Niederwieser: Umgang mit Schwachen entscheidet Gerechtigkeit des Bildungssystems

„Sicher ist der Umgang mit Hochbegabten auch sehr wichtig, über die Frage der Gerechtigkeit eines Bildungssystems entscheidet aber letztlich, wie mit den Schwächsten umgegangen wird“, übte SPÖ-Bildungssprecher Erwin Niederwieser bei einer Diskussionsveranstaltung am Mittwoch erneut Kritik am differenzierten österreichischen Schulwesen.
„Die wichtigste Bildungsentscheidung treffen in Österreich die Eltern für ihre Kinder, wenn diese zehn Jahre alt sind – und zwar nach eigenem Sozial- und Bildungsstatus“, kritisierte er die frühe Trennung in AHS und Hauptschule. „Fast alle europäischen Länder ersparen den Kindern diese Entscheidung“, verdeutlichte Niederwieser den Sonderstatus Österreichs. „Solange es diesen Mangel gibt, kann man nicht sagen, dass es in Österreich ein gutes Schulsystem gibt“, steht für ihn fest.

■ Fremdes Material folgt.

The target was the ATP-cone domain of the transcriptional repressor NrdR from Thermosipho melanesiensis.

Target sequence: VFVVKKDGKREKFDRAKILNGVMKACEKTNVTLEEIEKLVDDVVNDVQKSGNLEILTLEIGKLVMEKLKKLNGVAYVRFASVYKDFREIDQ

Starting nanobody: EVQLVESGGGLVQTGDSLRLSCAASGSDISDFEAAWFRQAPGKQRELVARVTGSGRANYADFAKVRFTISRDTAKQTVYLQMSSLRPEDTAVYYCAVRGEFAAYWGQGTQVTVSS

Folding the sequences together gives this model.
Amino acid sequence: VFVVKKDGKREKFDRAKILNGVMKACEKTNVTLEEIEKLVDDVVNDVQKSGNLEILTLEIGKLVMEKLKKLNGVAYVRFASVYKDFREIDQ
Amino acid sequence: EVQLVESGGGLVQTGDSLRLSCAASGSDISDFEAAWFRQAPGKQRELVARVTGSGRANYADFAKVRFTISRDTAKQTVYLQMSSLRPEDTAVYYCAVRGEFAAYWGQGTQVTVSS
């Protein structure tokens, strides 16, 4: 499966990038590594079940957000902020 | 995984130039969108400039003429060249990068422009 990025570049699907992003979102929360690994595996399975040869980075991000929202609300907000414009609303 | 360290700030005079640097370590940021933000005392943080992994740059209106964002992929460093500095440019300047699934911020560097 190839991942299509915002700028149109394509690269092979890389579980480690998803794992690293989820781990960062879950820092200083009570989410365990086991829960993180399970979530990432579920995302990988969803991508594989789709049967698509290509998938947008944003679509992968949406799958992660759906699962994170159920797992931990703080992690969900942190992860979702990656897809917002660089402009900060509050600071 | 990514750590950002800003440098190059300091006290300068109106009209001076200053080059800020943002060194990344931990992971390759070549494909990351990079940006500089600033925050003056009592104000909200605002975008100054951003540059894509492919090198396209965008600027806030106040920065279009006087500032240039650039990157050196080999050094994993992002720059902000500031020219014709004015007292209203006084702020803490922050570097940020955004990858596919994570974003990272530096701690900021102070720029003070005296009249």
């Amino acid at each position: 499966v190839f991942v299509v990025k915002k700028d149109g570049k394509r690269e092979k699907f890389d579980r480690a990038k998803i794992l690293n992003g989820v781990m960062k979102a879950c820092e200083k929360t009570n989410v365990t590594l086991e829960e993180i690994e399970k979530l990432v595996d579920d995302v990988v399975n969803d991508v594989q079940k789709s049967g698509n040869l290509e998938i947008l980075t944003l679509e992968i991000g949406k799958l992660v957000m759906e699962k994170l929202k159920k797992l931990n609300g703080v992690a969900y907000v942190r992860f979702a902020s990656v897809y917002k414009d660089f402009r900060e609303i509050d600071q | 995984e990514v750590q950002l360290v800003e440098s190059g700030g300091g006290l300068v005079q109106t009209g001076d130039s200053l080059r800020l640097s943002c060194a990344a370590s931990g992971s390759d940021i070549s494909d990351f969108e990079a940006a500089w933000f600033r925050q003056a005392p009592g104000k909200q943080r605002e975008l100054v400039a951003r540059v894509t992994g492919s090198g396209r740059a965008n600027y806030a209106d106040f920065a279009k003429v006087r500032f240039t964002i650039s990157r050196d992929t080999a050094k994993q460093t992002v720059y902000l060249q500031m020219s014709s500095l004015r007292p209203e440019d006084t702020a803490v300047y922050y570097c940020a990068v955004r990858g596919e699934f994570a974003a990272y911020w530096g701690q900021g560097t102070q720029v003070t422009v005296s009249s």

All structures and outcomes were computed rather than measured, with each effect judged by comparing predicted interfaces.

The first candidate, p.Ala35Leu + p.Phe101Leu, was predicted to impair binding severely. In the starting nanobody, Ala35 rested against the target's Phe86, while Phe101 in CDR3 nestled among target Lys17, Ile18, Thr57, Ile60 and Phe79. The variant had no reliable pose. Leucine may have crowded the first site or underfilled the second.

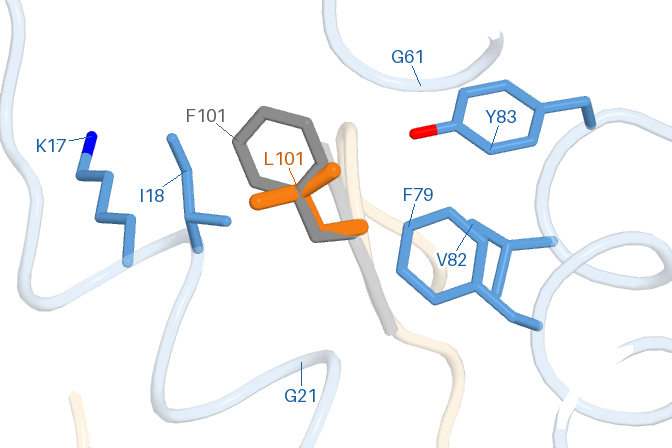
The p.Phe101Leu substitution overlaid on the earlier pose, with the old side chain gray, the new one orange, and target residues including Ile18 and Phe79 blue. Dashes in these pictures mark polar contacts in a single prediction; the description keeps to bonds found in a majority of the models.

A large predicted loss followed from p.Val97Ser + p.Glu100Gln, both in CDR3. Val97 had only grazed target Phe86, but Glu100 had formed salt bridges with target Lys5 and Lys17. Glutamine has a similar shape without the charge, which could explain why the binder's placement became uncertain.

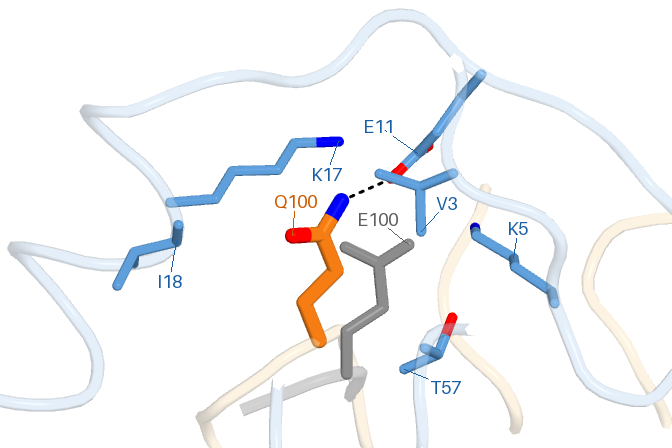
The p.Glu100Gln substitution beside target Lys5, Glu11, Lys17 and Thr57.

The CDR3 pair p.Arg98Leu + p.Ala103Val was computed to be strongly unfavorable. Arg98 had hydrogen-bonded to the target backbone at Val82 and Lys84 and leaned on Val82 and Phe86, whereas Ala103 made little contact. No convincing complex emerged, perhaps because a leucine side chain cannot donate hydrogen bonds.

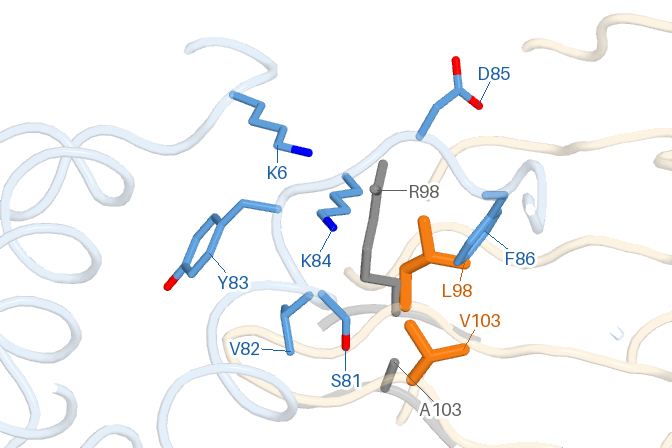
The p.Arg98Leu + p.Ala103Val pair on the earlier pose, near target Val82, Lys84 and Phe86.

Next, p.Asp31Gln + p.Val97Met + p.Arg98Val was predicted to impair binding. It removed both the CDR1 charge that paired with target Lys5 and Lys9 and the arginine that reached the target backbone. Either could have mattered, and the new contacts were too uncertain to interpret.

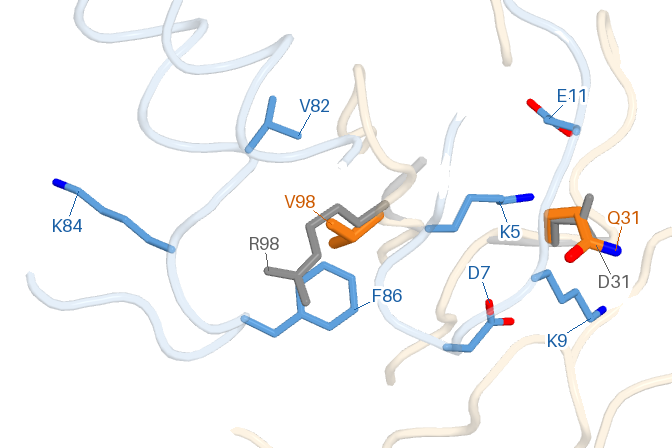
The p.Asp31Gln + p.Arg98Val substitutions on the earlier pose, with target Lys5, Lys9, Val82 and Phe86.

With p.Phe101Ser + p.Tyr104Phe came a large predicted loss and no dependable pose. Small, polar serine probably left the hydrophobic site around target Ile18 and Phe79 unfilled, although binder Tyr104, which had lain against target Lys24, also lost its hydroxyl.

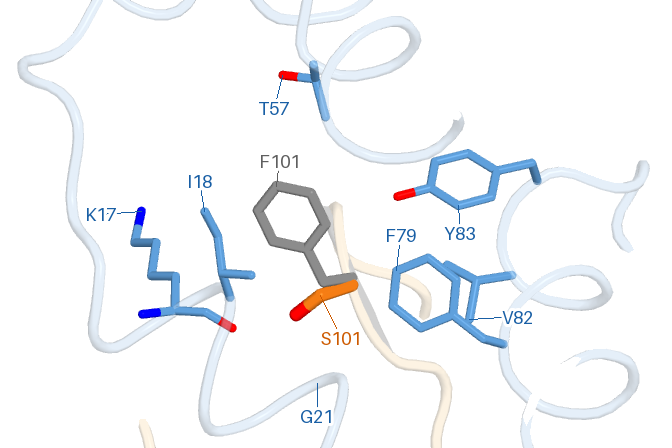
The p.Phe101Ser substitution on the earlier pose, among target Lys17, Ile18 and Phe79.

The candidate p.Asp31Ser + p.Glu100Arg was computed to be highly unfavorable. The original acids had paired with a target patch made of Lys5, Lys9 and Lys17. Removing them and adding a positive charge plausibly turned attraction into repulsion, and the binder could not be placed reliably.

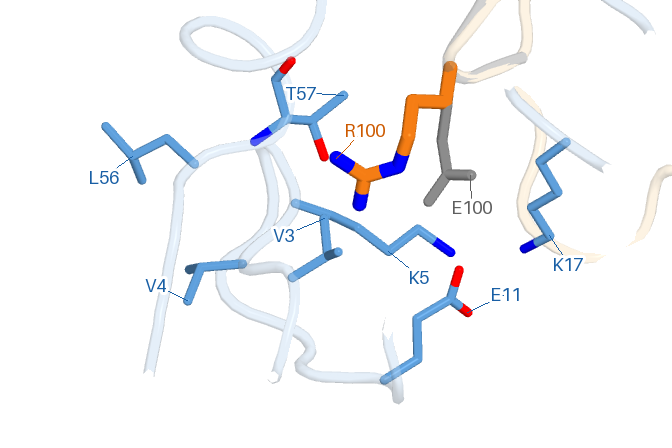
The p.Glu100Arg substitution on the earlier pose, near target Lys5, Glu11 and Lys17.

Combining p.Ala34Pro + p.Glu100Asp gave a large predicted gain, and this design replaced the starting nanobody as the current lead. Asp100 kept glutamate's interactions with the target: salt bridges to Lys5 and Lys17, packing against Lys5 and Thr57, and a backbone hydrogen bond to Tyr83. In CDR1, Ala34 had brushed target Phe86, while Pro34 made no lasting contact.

Der SPÖ-Bildungssprecher machte sich ferner für ein integratives Schulsystem stark: „Wir brauchen so viel Integration wie möglich – ein Mangel an Integration nimmt auch nicht behinderten Kindern die Chance, mit behinderten zusammenzuleben“. Schon mit sechs Jahren würden Kinder heute entweder einer Volksschule oder Sonderschule zugeteilt, was ihr ganzes weiteres Leben beeinflusse, argumentierte er und strich auch in diesem Kontext die soziale Komponente hervor: „Es gibt keine Akademikerkinder in Sonderschulen“.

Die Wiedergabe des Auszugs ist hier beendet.